Oggi l’idea di dominare le situazioni ammorba la mente di tanti adulti spaventati dall’accelerato cambiamento della vita che disorienta. La paura diviene arroganza, poi presunzione e infine uccide le domande.
Educatori fragili ritengono di potersi spiegare ogni cosa con slogan pre-pensati, vogliono apparire esenti da dubbi, evitano ogni approfondimento. Essi non trasmettono ai bambini un metodo per interrogarsi e ricercare. Formatori insicuri rinunciano all’idea di mettersi in discussione poiché la paura di non sapere li fa arroccare su sicurezze incontrovertibili, assolute. Essi non possono far crescere generazioni capaci di interrogarsi poiché, il non sapere, è percepito come disvalore.
Un contesto sociale incerto rischia di generare cittadini incastrati in convinzioni inamovibili che negano l’impossibilità di immaginarsi il domani. I figli di questo terzo millennio possono crescere senza dubbi, a volte presuntuosi, incapaci di formulare quelle idee innovative che nascono da sorprendenti interrogativi.
Una polis in trasformazione, se non sostiene tutti nel cambiamento dei legami tra le persone di ogni genere, cultura, provenienza, produce malessere. Le nuove generazioni, dominate da un mondo senza ideali, non vengono allora spinte a vivere in questo nuovo mondo domandandosi come creare una comunità capace di stare insieme pur nelle differenze.
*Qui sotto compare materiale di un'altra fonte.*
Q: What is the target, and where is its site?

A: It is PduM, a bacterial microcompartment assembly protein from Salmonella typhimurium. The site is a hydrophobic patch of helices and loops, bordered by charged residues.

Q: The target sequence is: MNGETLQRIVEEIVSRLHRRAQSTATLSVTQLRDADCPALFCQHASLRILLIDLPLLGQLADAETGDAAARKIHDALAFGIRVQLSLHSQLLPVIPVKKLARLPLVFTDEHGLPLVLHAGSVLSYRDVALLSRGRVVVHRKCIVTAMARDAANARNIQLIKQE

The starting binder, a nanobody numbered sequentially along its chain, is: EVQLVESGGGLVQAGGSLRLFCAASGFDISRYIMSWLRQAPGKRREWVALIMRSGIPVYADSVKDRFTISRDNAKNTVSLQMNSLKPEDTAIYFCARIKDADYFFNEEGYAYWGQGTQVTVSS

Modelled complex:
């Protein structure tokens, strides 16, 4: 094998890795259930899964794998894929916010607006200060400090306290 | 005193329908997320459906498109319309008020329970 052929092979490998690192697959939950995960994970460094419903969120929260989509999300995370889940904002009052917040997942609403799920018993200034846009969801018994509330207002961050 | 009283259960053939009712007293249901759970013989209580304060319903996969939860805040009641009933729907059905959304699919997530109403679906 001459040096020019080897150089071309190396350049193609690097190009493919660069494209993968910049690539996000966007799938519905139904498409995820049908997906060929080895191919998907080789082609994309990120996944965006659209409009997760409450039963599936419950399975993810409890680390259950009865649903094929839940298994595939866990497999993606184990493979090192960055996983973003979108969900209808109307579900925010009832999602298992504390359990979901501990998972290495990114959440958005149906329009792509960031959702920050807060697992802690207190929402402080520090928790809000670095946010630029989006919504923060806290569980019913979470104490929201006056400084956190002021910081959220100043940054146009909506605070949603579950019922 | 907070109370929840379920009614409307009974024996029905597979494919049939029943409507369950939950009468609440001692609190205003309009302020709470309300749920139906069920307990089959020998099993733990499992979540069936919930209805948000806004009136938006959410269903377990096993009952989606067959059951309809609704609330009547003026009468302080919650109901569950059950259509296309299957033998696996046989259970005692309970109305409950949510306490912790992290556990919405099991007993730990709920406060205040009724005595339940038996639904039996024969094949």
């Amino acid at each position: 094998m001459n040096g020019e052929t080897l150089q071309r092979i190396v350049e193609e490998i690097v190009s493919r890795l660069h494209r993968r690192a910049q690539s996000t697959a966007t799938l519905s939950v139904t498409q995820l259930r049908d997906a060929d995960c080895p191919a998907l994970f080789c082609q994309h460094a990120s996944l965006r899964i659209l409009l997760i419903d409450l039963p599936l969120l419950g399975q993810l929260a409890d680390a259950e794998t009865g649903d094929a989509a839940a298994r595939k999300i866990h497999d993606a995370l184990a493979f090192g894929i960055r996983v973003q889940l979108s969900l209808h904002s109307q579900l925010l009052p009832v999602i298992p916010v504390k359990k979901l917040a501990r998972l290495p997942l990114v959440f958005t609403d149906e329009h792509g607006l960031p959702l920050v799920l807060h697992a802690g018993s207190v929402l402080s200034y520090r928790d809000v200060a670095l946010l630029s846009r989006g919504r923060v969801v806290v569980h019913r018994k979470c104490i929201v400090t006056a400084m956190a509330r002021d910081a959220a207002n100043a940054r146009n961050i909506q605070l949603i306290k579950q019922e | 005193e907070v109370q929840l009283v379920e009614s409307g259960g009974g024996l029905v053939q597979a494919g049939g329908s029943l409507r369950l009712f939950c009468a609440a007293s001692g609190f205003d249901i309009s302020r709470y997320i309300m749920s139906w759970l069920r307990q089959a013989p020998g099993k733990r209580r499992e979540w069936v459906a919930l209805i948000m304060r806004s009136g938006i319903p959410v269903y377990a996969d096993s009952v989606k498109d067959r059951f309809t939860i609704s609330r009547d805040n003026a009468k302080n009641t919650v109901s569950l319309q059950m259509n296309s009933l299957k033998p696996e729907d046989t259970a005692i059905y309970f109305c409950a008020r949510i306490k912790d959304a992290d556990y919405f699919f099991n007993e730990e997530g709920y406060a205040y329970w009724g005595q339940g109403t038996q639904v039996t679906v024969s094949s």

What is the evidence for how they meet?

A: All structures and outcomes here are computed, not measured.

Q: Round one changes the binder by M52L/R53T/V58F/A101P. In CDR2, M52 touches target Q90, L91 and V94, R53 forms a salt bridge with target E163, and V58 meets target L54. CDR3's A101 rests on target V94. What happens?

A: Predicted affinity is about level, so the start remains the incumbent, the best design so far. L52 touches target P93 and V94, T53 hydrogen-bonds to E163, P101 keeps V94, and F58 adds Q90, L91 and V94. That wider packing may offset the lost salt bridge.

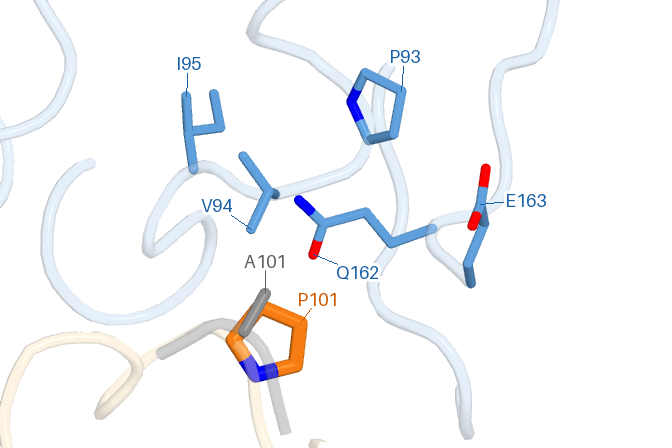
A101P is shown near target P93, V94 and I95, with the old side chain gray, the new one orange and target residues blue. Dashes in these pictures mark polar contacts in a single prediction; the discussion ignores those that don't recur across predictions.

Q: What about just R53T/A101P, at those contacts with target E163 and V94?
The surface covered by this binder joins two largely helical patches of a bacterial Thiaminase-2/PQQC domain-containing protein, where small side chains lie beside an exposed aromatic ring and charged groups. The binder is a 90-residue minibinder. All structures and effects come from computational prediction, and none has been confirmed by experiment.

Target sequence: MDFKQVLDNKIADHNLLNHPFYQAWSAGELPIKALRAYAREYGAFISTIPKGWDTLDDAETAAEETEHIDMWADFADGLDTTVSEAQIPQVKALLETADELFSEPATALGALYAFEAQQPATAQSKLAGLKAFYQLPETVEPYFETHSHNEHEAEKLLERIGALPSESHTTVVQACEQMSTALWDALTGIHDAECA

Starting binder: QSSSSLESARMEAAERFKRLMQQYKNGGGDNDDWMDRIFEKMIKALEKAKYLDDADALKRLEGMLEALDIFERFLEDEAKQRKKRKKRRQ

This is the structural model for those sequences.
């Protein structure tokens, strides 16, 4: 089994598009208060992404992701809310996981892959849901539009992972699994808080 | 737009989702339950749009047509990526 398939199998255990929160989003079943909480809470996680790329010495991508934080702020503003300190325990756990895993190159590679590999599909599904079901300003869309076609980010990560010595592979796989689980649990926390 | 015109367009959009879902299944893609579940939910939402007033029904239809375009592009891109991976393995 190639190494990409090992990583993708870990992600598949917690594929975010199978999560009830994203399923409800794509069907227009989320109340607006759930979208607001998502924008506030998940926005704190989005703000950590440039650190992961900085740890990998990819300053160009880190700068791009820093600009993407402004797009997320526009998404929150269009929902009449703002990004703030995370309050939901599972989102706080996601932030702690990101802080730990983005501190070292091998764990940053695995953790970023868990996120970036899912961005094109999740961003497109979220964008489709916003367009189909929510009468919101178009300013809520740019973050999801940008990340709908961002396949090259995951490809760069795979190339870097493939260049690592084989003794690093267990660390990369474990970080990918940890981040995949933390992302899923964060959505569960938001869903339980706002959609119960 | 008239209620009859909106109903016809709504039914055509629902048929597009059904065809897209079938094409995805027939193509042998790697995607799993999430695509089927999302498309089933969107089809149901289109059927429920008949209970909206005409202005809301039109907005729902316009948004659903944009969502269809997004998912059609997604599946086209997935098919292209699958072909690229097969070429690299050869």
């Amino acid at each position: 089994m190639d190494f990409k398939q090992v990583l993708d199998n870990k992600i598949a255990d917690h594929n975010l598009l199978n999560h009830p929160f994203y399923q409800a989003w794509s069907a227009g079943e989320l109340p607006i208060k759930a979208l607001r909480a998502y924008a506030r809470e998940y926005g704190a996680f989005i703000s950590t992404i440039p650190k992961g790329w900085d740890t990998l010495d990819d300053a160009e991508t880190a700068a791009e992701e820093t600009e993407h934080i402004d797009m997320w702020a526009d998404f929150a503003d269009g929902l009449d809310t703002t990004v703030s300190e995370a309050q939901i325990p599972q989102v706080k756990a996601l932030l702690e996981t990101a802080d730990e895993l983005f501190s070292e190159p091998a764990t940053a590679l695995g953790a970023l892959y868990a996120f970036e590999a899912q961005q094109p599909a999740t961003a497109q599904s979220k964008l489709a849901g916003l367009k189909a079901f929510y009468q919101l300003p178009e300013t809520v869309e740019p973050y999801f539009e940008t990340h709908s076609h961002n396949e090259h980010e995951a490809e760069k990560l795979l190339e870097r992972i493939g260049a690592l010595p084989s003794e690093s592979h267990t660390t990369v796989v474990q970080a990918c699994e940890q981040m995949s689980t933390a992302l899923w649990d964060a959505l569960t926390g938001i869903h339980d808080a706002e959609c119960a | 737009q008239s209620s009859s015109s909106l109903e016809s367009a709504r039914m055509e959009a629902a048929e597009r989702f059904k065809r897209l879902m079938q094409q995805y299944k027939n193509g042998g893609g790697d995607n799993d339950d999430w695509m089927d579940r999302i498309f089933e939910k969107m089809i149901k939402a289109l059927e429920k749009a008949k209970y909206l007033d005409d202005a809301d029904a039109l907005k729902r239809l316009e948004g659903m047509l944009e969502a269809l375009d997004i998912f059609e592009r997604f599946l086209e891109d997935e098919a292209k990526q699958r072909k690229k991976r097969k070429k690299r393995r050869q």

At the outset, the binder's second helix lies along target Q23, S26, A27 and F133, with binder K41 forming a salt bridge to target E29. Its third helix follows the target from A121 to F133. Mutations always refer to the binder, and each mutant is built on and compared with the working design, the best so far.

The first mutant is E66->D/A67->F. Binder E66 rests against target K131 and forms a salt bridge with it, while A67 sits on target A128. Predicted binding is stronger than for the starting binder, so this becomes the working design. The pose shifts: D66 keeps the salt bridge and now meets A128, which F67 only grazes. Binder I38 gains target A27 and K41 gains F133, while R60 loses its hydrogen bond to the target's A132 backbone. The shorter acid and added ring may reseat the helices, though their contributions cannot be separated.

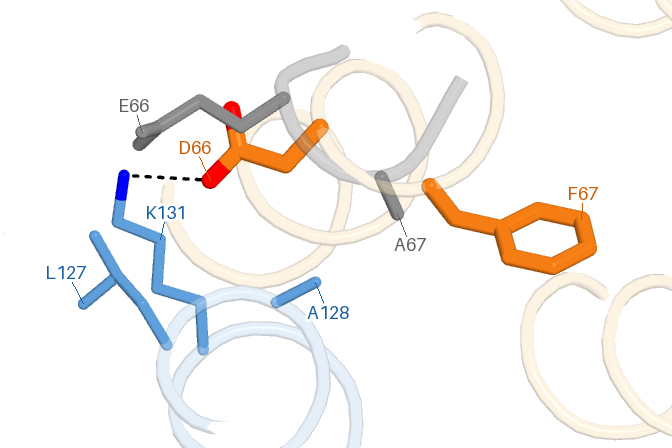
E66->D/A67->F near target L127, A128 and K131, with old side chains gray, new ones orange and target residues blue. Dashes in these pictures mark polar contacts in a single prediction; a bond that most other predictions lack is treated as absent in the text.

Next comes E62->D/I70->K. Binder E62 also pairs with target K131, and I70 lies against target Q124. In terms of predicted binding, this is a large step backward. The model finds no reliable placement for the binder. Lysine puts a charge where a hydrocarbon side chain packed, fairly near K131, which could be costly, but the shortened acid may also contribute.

Tante diversità arrivano a convivere se sanno suscitare voglia di conoscere, tolleranza della complessità.
E la forbice tra chi sarà capace di divenire cittadino del mondo e chi rimarrà ai margini della società rischia di amplificarsi ogni giorno di più. Sta dunque nella relazione educativa l’opportunità di offrire a tutti i bambini quella testimonianza che permette a chi deve crescere di non sapere senza sentirsi mortificato. Non a tutto c’è una risposta, ma non per questo va evitato il porsi le domande che sorgono nella mente. Esse permettono di andare oltre il conosciuto senza temere la confusione che genera il nuovo, senza bloccarsi nel risaputo. Il principio base è allora accettare di trasformarsi in continuazione poiché, quando si sa qualcosa che prima non si sapeva, non si rimane mai uguali a come si era. La rigidità è l’antitesi alla curiosità e trasmette ai bambini l’idea di non dover riconoscere che la bellezza della vita sta proprio nella possibilità di imparare sempre qualcosa che prima era ignoto.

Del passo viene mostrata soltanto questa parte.